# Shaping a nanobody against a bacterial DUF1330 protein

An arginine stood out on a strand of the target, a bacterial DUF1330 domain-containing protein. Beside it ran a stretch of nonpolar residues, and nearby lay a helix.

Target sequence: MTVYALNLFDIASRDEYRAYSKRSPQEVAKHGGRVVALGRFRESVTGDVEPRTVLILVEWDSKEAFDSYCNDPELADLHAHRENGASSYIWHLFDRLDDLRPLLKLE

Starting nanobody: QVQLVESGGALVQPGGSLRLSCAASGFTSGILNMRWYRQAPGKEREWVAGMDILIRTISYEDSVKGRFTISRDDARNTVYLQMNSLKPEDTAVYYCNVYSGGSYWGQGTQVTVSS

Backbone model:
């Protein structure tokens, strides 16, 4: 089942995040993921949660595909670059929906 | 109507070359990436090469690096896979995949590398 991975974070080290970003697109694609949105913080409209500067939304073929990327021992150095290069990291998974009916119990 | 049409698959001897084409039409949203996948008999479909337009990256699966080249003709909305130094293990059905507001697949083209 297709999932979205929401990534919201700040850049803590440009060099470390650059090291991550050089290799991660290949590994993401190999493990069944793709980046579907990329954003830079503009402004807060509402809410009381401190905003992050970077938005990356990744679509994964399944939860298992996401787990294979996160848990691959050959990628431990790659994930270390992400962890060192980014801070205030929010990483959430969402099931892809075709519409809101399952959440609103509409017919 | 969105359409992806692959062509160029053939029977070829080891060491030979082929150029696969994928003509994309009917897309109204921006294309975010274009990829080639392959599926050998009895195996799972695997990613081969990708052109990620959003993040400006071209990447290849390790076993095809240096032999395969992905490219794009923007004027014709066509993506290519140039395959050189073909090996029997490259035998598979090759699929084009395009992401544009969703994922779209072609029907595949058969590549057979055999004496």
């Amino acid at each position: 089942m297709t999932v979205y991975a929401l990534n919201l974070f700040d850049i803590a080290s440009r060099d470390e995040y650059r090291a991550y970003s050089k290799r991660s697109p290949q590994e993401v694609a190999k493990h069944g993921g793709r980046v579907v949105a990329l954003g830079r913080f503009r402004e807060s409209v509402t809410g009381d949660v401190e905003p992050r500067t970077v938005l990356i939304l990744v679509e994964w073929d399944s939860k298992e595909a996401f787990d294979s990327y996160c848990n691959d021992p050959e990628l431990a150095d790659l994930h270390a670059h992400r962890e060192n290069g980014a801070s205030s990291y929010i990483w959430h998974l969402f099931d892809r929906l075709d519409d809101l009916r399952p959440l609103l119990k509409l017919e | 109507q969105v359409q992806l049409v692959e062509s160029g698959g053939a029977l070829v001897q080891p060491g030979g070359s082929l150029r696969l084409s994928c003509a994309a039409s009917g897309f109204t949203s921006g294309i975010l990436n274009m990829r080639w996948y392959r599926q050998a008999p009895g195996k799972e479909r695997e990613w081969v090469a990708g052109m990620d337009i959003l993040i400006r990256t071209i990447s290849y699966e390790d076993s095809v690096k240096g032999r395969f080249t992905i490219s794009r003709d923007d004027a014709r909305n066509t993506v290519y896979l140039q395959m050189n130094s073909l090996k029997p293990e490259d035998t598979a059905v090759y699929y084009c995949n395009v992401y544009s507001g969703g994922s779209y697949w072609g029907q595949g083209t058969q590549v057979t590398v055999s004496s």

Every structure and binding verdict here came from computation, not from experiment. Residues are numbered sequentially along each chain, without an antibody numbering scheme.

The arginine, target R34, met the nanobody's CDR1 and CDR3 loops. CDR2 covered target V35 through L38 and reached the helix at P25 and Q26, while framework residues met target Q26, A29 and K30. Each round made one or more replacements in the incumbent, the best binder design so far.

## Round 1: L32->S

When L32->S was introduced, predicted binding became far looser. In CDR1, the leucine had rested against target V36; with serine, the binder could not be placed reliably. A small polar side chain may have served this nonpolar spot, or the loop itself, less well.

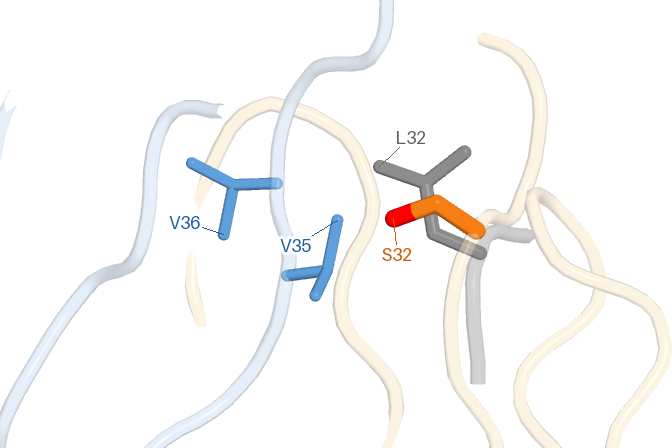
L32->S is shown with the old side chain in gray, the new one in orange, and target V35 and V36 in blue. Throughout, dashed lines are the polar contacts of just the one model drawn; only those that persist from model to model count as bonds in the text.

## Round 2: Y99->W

━━━━

→ **Your objective**
Would you please return every line in the listing where "against" shows up?

→ **Exercise solution**
# Shaping a nanobody against a bacterial DUF1330 protein
When L32->S was introduced, predicted binding became far looser. In CDR1, the leucine had rested against target V36; with serine, the binder could not be placed reliably. A small polar side chain may have served this nonpolar spot, or the loop itself, less well.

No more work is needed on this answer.